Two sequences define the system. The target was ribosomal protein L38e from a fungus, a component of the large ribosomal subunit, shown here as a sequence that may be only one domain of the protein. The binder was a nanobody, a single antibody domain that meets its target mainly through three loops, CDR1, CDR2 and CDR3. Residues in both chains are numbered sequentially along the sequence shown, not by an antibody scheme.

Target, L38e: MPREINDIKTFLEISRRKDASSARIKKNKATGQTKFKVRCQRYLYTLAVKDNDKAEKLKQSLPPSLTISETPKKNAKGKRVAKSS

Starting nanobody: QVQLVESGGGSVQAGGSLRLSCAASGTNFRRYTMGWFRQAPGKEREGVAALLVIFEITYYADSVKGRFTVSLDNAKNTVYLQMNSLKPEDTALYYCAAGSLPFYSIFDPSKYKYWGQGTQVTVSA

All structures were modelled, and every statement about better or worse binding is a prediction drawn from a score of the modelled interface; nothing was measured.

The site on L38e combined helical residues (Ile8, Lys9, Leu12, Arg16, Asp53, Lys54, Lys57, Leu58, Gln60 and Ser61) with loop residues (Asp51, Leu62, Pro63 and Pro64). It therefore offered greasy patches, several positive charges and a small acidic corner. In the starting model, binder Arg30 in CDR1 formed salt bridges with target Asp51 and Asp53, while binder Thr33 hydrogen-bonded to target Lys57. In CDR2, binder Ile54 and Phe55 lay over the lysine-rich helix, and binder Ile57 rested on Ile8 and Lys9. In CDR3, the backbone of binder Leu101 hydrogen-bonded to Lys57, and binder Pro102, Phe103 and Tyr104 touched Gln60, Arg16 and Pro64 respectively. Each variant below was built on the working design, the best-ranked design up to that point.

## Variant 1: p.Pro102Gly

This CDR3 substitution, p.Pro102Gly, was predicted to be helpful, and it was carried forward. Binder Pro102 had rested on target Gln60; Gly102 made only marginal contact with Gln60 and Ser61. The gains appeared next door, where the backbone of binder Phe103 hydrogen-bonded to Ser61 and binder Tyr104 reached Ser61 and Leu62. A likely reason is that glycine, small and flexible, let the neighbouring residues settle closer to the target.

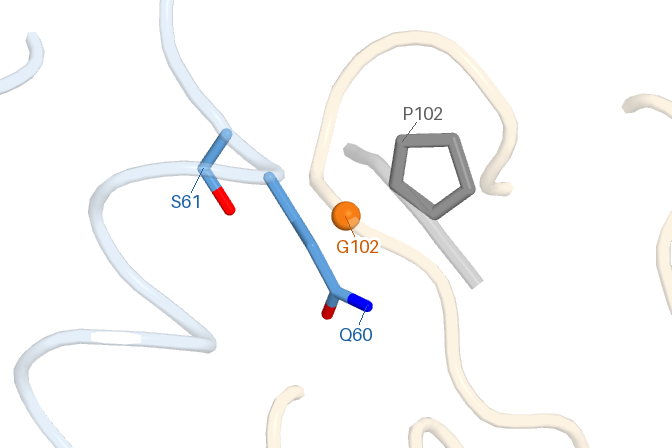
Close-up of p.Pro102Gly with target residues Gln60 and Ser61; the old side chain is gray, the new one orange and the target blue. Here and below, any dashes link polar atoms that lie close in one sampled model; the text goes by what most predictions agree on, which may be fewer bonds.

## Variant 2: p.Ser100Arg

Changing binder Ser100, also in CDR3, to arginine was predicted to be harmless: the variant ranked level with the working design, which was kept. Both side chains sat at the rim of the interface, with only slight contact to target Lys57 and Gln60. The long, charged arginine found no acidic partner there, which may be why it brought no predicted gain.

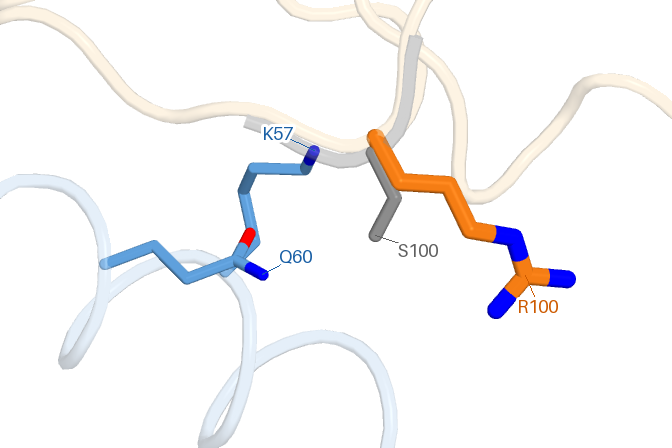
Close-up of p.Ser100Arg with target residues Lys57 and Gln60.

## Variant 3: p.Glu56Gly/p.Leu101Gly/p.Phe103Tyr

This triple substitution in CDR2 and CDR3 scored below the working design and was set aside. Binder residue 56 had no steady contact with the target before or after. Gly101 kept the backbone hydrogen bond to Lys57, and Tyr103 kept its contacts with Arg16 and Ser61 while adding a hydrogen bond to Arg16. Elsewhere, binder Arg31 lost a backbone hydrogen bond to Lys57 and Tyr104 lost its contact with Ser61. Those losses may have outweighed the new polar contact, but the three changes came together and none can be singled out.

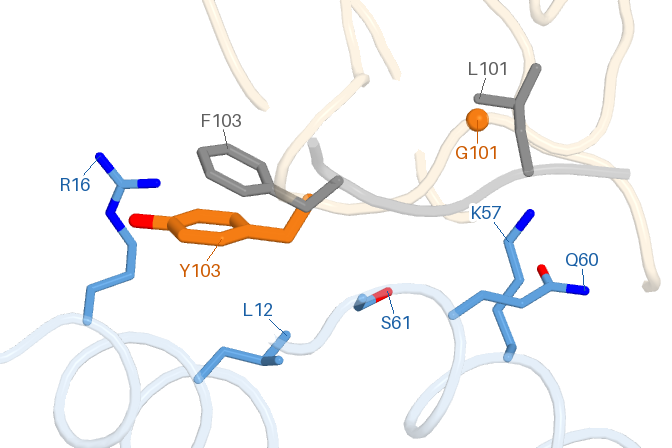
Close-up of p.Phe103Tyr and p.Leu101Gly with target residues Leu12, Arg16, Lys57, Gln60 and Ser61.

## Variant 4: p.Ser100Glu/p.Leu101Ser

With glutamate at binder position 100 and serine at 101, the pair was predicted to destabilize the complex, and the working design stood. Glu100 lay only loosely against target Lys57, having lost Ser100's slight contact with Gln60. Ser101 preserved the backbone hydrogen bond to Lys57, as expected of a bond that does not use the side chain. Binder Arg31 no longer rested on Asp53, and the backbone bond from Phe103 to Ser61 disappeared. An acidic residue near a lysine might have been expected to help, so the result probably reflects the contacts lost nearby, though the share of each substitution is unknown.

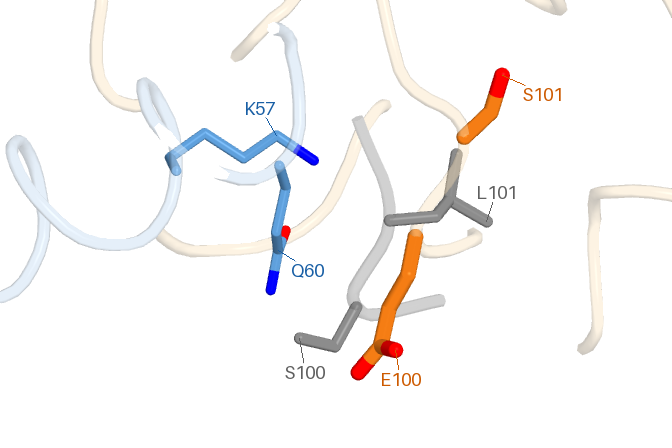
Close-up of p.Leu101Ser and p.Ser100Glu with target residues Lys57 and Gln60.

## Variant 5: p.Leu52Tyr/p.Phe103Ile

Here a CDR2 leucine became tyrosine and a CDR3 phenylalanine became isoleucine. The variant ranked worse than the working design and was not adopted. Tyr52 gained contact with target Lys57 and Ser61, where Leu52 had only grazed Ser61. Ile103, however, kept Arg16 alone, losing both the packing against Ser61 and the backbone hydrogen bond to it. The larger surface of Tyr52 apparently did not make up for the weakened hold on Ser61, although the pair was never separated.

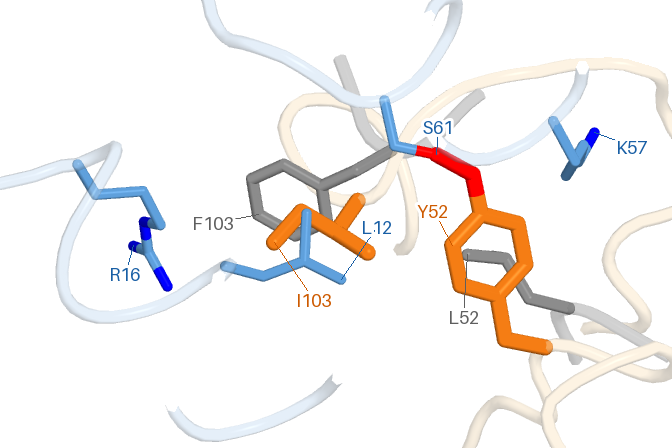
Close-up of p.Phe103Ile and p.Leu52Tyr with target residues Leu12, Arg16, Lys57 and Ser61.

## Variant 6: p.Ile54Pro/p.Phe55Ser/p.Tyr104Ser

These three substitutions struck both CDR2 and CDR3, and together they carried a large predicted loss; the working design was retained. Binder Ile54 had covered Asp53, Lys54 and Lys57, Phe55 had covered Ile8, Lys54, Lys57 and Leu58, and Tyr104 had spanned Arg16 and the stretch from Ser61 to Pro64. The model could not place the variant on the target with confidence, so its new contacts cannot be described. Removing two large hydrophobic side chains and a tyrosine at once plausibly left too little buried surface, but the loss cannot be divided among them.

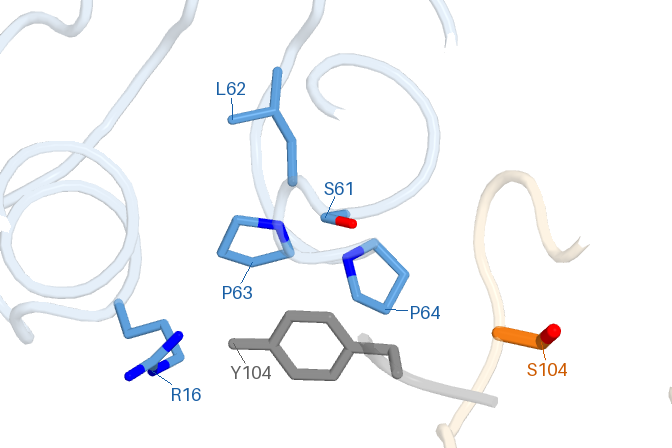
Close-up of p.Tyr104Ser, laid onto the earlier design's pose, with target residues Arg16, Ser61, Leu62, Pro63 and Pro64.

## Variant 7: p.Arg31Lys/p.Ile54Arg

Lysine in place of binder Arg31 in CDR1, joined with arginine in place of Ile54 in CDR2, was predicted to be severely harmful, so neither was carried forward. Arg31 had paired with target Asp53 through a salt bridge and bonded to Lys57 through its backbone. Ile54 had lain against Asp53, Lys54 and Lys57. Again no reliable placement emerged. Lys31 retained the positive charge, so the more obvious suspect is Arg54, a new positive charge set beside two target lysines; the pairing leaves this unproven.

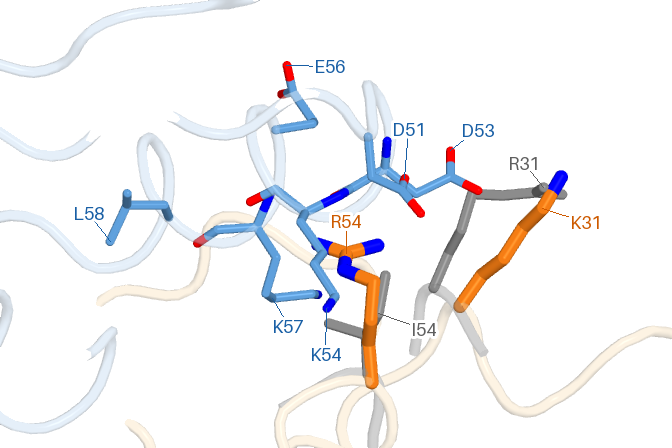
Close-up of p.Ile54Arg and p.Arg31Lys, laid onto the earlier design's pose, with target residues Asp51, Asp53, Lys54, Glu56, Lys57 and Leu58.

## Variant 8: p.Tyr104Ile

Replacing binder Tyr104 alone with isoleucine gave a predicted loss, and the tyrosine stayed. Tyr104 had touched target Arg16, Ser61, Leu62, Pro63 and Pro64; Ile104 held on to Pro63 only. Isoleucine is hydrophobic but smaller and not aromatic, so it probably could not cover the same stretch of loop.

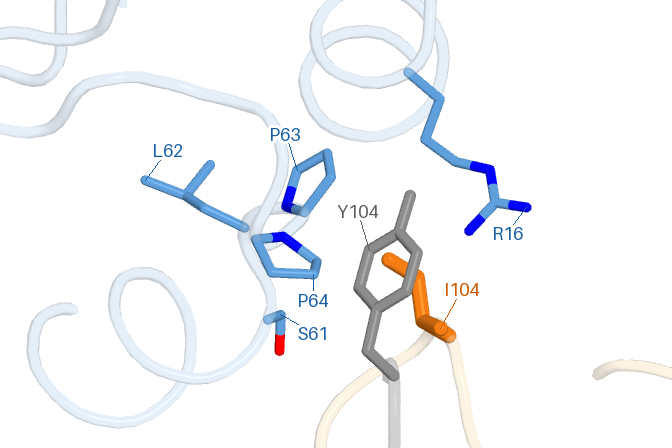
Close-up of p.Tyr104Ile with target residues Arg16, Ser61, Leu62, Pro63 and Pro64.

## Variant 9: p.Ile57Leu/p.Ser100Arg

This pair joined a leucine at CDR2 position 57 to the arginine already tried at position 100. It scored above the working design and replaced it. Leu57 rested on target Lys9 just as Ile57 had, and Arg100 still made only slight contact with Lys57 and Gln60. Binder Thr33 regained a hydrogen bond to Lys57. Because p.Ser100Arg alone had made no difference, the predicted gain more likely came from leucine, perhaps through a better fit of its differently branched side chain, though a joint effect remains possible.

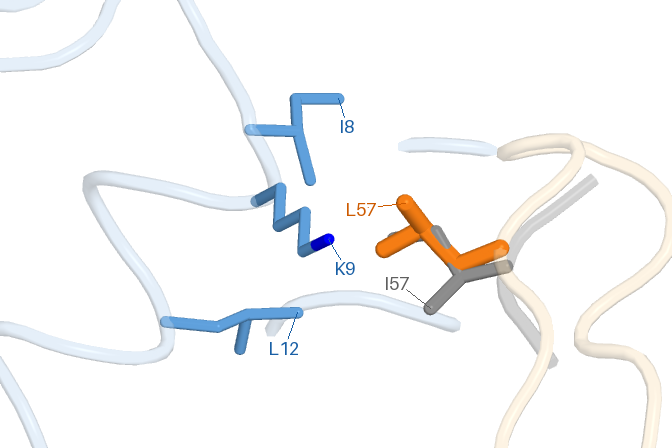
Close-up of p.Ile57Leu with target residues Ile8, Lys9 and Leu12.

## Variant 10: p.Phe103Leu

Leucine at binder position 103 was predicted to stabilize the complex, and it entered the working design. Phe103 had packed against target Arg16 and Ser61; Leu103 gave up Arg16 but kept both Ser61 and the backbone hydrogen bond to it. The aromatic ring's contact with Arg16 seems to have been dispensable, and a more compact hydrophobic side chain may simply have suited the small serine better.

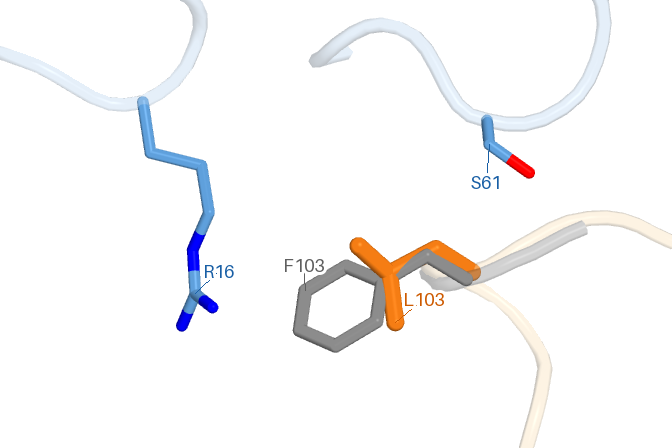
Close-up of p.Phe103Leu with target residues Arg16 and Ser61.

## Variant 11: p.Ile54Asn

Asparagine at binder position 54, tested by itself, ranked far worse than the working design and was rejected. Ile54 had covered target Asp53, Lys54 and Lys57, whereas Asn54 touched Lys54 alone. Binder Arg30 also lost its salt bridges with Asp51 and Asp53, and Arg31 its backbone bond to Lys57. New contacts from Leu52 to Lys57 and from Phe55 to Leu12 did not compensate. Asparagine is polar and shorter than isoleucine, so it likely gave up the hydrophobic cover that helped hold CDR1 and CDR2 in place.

☆ ☆ ☆ ☆ ☆

* [Task] Give back exactly the lines from the one that contains "Replacing binder Tyr104" to the final line of the data above, both included, with all pictures removed.

* [Solution for this problem]
Replacing binder Tyr104 alone with isoleucine gave a predicted loss, and the tyrosine stayed. Tyr104 had touched target Arg16, Ser61, Leu62, Pro63 and Pro64; Ile104 held on to Pro63 only. Isoleucine is hydrophobic but smaller and not aromatic, so it probably could not cover the same stretch of loop.

Close-up of p.Tyr104Ile with target residues Arg16, Ser61, Leu62, Pro63 and Pro64.

## Variant 9: p.Ile57Leu/p.Ser100Arg

This pair joined a leucine at CDR2 position 57 to the arginine already tried at position 100. It scored above the working design and replaced it. Leu57 rested on target Lys9 just as Ile57 had, and Arg100 still made only slight contact with Lys57 and Gln60. Binder Thr33 regained a hydrogen bond to Lys57. Because p.Ser100Arg alone had made no difference, the predicted gain more likely came from leucine, perhaps through a better fit of its differently branched side chain, though a joint effect remains possible.

Close-up of p.Ile57Leu with target residues Ile8, Lys9 and Leu12.

## Variant 10: p.Phe103Leu

Leucine at binder position 103 was predicted to stabilize the complex, and it entered the working design. Phe103 had packed against target Arg16 and Ser61; Leu103 gave up Arg16 but kept both Ser61 and the backbone hydrogen bond to it. The aromatic ring's contact with Arg16 seems to have been dispensable, and a more compact hydrophobic side chain may simply have suited the small serine better.

Close-up of p.Phe103Leu with target residues Arg16 and Ser61.

## Variant 11: p.Ile54Asn

Asparagine at binder position 54, tested by itself, ranked far worse than the working design and was rejected. Ile54 had covered target Asp53, Lys54 and Lys57, whereas Asn54 touched Lys54 alone. Binder Arg30 also lost its salt bridges with Asp51 and Asp53, and Arg31 its backbone bond to Lys57. New contacts from Leu52 to Lys57 and from Phe55 to Leu12 did not compensate. Asparagine is polar and shorter than isoleucine, so it likely gave up the hydrophobic cover that helped hold CDR1 and CDR2 in place.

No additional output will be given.